*Input for this task:*
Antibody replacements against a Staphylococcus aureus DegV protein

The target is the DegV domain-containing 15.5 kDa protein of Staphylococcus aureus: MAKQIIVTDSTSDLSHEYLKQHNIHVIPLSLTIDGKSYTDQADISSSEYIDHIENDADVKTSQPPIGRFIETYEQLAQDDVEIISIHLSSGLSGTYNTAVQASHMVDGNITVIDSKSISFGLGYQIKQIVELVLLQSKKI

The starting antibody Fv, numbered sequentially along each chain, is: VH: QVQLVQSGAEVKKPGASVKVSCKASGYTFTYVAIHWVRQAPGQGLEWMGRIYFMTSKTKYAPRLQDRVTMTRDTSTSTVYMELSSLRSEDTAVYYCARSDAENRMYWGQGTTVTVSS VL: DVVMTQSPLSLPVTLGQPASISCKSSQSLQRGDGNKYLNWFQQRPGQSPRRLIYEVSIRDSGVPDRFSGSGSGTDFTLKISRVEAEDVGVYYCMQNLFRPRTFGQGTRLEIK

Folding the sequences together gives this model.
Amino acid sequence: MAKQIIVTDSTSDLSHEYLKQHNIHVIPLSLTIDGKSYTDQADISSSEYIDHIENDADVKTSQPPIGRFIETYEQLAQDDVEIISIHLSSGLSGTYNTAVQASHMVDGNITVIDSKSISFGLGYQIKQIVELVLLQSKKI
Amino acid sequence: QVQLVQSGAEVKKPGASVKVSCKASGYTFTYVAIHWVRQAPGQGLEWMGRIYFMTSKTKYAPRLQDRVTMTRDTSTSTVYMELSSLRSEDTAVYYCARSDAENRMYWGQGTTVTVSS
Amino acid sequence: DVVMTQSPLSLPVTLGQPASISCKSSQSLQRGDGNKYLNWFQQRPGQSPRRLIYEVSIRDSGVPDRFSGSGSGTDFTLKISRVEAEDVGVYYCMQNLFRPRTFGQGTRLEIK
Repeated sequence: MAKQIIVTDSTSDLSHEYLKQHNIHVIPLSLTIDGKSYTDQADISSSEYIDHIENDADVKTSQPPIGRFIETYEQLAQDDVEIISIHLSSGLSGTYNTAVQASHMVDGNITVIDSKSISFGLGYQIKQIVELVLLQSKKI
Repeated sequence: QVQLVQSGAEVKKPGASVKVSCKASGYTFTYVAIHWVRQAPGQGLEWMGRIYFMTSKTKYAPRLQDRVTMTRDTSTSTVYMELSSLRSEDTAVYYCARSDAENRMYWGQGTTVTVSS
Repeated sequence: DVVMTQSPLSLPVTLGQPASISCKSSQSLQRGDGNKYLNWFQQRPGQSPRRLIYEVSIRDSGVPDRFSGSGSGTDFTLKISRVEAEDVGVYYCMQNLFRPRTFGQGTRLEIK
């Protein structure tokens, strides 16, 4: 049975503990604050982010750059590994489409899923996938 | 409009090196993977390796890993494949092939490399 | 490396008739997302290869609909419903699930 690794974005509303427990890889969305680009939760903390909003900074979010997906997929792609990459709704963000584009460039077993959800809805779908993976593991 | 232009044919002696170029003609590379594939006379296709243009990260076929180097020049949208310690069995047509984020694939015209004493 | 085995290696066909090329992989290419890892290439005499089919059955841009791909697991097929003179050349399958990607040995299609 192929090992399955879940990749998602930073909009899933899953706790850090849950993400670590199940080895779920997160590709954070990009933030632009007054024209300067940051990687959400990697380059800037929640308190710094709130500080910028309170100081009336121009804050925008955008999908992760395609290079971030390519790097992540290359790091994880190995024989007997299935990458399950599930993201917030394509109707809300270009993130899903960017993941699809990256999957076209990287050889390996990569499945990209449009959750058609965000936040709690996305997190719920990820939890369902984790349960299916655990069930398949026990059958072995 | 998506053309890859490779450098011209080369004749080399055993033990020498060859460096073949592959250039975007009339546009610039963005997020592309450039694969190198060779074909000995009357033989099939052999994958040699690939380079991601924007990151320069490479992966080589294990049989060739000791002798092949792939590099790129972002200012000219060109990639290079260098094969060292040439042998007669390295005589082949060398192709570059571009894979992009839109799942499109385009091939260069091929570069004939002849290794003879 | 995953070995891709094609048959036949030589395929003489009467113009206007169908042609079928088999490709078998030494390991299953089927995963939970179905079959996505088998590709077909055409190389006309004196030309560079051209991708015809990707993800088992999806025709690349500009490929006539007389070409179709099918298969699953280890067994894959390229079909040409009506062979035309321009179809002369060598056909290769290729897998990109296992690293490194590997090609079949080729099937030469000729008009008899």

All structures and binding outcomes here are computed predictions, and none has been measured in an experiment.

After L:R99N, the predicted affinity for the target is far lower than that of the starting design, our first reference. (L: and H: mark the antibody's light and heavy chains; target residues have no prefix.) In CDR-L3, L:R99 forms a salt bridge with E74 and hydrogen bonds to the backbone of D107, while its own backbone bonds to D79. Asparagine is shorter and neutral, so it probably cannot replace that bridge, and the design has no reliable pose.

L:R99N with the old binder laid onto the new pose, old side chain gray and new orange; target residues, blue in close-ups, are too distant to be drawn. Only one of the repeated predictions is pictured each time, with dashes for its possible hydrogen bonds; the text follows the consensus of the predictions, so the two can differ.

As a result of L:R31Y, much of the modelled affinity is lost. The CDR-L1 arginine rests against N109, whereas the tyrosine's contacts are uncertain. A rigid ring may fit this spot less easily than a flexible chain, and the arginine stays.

*Task item:* Could you retype all of the records above exactly as they appear?

*Response to this task:*
Antibody replacements against a Staphylococcus aureus DegV protein

The target is the DegV domain-containing 15.5 kDa protein of Staphylococcus aureus: MAKQIIVTDSTSDLSHEYLKQHNIHVIPLSLTIDGKSYTDQADISSSEYIDHIENDADVKTSQPPIGRFIETYEQLAQDDVEIISIHLSSGLSGTYNTAVQASHMVDGNITVIDSKSISFGLGYQIKQIVELVLLQSKKI

The starting antibody Fv, numbered sequentially along each chain, is: VH: QVQLVQSGAEVKKPGASVKVSCKASGYTFTYVAIHWVRQAPGQGLEWMGRIYFMTSKTKYAPRLQDRVTMTRDTSTSTVYMELSSLRSEDTAVYYCARSDAENRMYWGQGTTVTVSS VL: DVVMTQSPLSLPVTLGQPASISCKSSQSLQRGDGNKYLNWFQQRPGQSPRRLIYEVSIRDSGVPDRFSGSGSGTDFTLKISRVEAEDVGVYYCMQNLFRPRTFGQGTRLEIK

Folding the sequences together gives this model.
Amino acid sequence: MAKQIIVTDSTSDLSHEYLKQHNIHVIPLSLTIDGKSYTDQADISSSEYIDHIENDADVKTSQPPIGRFIETYEQLAQDDVEIISIHLSSGLSGTYNTAVQASHMVDGNITVIDSKSISFGLGYQIKQIVELVLLQSKKI
Amino acid sequence: QVQLVQSGAEVKKPGASVKVSCKASGYTFTYVAIHWVRQAPGQGLEWMGRIYFMTSKTKYAPRLQDRVTMTRDTSTSTVYMELSSLRSEDTAVYYCARSDAENRMYWGQGTTVTVSS
Amino acid sequence: DVVMTQSPLSLPVTLGQPASISCKSSQSLQRGDGNKYLNWFQQRPGQSPRRLIYEVSIRDSGVPDRFSGSGSGTDFTLKISRVEAEDVGVYYCMQNLFRPRTFGQGTRLEIK
Repeated sequence: MAKQIIVTDSTSDLSHEYLKQHNIHVIPLSLTIDGKSYTDQADISSSEYIDHIENDADVKTSQPPIGRFIETYEQLAQDDVEIISIHLSSGLSGTYNTAVQASHMVDGNITVIDSKSISFGLGYQIKQIVELVLLQSKKI
Repeated sequence: QVQLVQSGAEVKKPGASVKVSCKASGYTFTYVAIHWVRQAPGQGLEWMGRIYFMTSKTKYAPRLQDRVTMTRDTSTSTVYMELSSLRSEDTAVYYCARSDAENRMYWGQGTTVTVSS
Repeated sequence: DVVMTQSPLSLPVTLGQPASISCKSSQSLQRGDGNKYLNWFQQRPGQSPRRLIYEVSIRDSGVPDRFSGSGSGTDFTLKISRVEAEDVGVYYCMQNLFRPRTFGQGTRLEIK
């Protein structure tokens, strides 16, 4: 049975503990604050982010750059590994489409899923996938 | 409009090196993977390796890993494949092939490399 | 490396008739997302290869609909419903699930 690794974005509303427990890889969305680009939760903390909003900074979010997906997929792609990459709704963000584009460039077993959800809805779908993976593991 | 232009044919002696170029003609590379594939006379296709243009990260076929180097020049949208310690069995047509984020694939015209004493 | 085995290696066909090329992989290419890892290439005499089919059955841009791909697991097929003179050349399958990607040995299609 192929090992399955879940990749998602930073909009899933899953706790850090849950993400670590199940080895779920997160590709954070990009933030632009007054024209300067940051990687959400990697380059800037929640308190710094709130500080910028309170100081009336121009804050925008955008999908992760395609290079971030390519790097992540290359790091994880190995024989007997299935990458399950599930993201917030394509109707809300270009993130899903960017993941699809990256999957076209990287050889390996990569499945990209449009959750058609965000936040709690996305997190719920990820939890369902984790349960299916655990069930398949026990059958072995 | 998506053309890859490779450098011209080369004749080399055993033990020498060859460096073949592959250039975007009339546009610039963005997020592309450039694969190198060779074909000995009357033989099939052999994958040699690939380079991601924007990151320069490479992966080589294990049989060739000791002798092949792939590099790129972002200012000219060109990639290079260098094969060292040439042998007669390295005589082949060398192709570059571009894979992009839109799942499109385009091939260069091929570069004939002849290794003879 | 995953070995891709094609048959036949030589395929003489009467113009206007169908042609079928088999490709078998030494390991299953089927995963939970179905079959996505088998590709077909055409190389006309004196030309560079051209991708015809990707993800088992999806025709690349500009490929006539007389070409179709099918298969699953280890067994894959390229079909040409009506062979035309321009179809002369060598056909290769290729897998990109296992690293490194590997090609079949080729099937030469000729008009008899």

All structures and binding outcomes here are computed predictions, and none has been measured in an experiment.

After L:R99N, the predicted affinity for the target is far lower than that of the starting design, our first reference. (L: and H: mark the antibody's light and heavy chains; target residues have no prefix.) In CDR-L3, L:R99 forms a salt bridge with E74 and hydrogen bonds to the backbone of D107, while its own backbone bonds to D79. Asparagine is shorter and neutral, so it probably cannot replace that bridge, and the design has no reliable pose.

L:R99N with the old binder laid onto the new pose, old side chain gray and new orange; target residues, blue in close-ups, are too distant to be drawn. Only one of the repeated predictions is pictured each time, with dashes for its possible hydrogen bonds; the text follows the consensus of the predictions, so the two can differ.

As a result of L:R31Y, much of the modelled affinity is lost. The CDR-L1 arginine rests against N109, whereas the tyrosine's contacts are uncertain. A rigid ring may fit this spot less easily than a flexible chain, and the arginine stays.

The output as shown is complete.